Microbiological Analysis
Ground beef samples were thawed out in the walk-in cooler for 48 hours, and 25 grams of each sample was placed in a stomacher bag with addition of 225 ml of tryptic soy broth (TSB). After stomaching at 230 rpm for 1 min, ground beef samples were incubated at 41oC for 18±2 hr. After enrichment, enriched ground beef broths were subjected to BAX® system (Dupont Qualicon, Wilmington, Del.) detect the six non-O157 STECs (O26, O45, O103, O111, O121, and O145). 

For BAX DNA isolation, 200 μl of BAX DNA lysis were mixed with 20 μl of sample. The cells were first lyzed at 37°C for 20 min, and followed by 95°C for 10 min. After cooling at 4°C for 5 min, DNA was loaded onto STEC stx/ eae screening kits (Dupont Qualicon, Wilmington, Del.) for STEC screening test, and positive samples would be further subjected to BAX using STEC Panel 1 and STEC Panel 2 kits to determine the presence of serotypes. IMS were performed with Dynabeads using the BeadRetrievertm instrument. All ground beef samples were subjected to IMS by mixing 1 mL of the enriched samples with 20 μL of anti-non-O157 beads (Dynal, Lake Success, NY), including O26, O103, O111, and o145. Beads were washed three times in PBS-Tween 20, and 50 μL of the bead-bacteria mixture of E. coli O157 beads were spread onto Rainbow® Agar plates (Biolog Inc., Hayward California). The plates were incubated at 37°C overnight. All morphologically different colonies from Rainbow® Agar plates were tested against serogroup-specific antisera by a slide agglutination test (DrySpot, Oxoid). The blue polystyrene latex particles used in the kit are coated with an antibody against the E. coli O26, O103, O111 or O145 somatic antigen.
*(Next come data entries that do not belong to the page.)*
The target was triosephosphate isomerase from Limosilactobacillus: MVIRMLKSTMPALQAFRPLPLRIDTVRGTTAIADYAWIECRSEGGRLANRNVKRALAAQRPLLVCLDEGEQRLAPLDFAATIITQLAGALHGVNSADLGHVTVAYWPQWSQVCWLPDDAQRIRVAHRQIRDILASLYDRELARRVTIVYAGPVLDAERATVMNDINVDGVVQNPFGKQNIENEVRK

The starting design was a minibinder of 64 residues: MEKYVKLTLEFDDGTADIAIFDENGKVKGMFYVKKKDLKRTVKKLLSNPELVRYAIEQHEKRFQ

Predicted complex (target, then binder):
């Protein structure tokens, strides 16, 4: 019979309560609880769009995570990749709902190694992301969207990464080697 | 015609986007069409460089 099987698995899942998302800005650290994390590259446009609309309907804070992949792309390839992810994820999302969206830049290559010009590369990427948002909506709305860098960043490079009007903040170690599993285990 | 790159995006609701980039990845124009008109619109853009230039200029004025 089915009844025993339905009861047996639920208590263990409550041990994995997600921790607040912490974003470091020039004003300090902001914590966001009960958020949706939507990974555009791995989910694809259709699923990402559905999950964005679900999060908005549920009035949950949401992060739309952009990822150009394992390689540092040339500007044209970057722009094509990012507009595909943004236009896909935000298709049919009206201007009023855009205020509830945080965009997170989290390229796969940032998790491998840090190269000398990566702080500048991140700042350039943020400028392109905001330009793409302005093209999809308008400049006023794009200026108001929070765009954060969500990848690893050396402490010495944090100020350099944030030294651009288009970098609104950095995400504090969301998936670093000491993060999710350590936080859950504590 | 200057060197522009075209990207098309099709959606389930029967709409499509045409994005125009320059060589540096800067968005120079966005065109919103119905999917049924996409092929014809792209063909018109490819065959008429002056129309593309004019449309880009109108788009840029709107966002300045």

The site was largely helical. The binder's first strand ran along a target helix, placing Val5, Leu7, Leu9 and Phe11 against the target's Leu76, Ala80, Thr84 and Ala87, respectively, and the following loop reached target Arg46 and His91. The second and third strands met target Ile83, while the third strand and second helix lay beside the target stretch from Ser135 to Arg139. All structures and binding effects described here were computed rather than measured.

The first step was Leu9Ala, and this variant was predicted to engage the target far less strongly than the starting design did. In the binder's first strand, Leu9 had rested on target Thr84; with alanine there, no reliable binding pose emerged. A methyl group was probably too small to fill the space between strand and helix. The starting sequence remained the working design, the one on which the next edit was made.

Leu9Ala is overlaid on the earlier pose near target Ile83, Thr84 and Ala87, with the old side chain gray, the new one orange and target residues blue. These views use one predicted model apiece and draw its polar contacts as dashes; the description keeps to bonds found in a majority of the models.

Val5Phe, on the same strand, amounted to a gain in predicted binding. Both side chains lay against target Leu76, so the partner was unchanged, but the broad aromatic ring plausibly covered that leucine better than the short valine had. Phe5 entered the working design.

When these latex particles were mixed with fresh colonies of E. coli O26, O103, O111 or O145, the bacteria bound to the antibody causing the latex particles to agglutinate (positive reaction).

Findings

Experiment 1: Prevalence rates of the non-O157 STEC in ground beef samples The results of this study indicated that the prevalence of non-O157 STEC was 0.9% in the ground beef samples (Table 1). Detection of only stx- or eae-genes was in 2.4% and 2.3% of samples, respectively. In addition, ground beef made of different part of meat from the carcass, such as round, chuck or sirloin, wasn’t related to the detection of the non-O157 STEC; however, non-O157 STECs were frequently isolated from the 85/15 (lean/fat) portion of ground beef products (Table 2). In this study, a total of 12 STEC isolates were obtained in the commercial ground beef, and the most common O groups detected were O26 (n=4), followed by O103 (n=3), O45 (n=2), O145 (n=2), and O121 (n=1); nevertheless, serotype O111 was not isolated from the ground beef in this study (Table 2).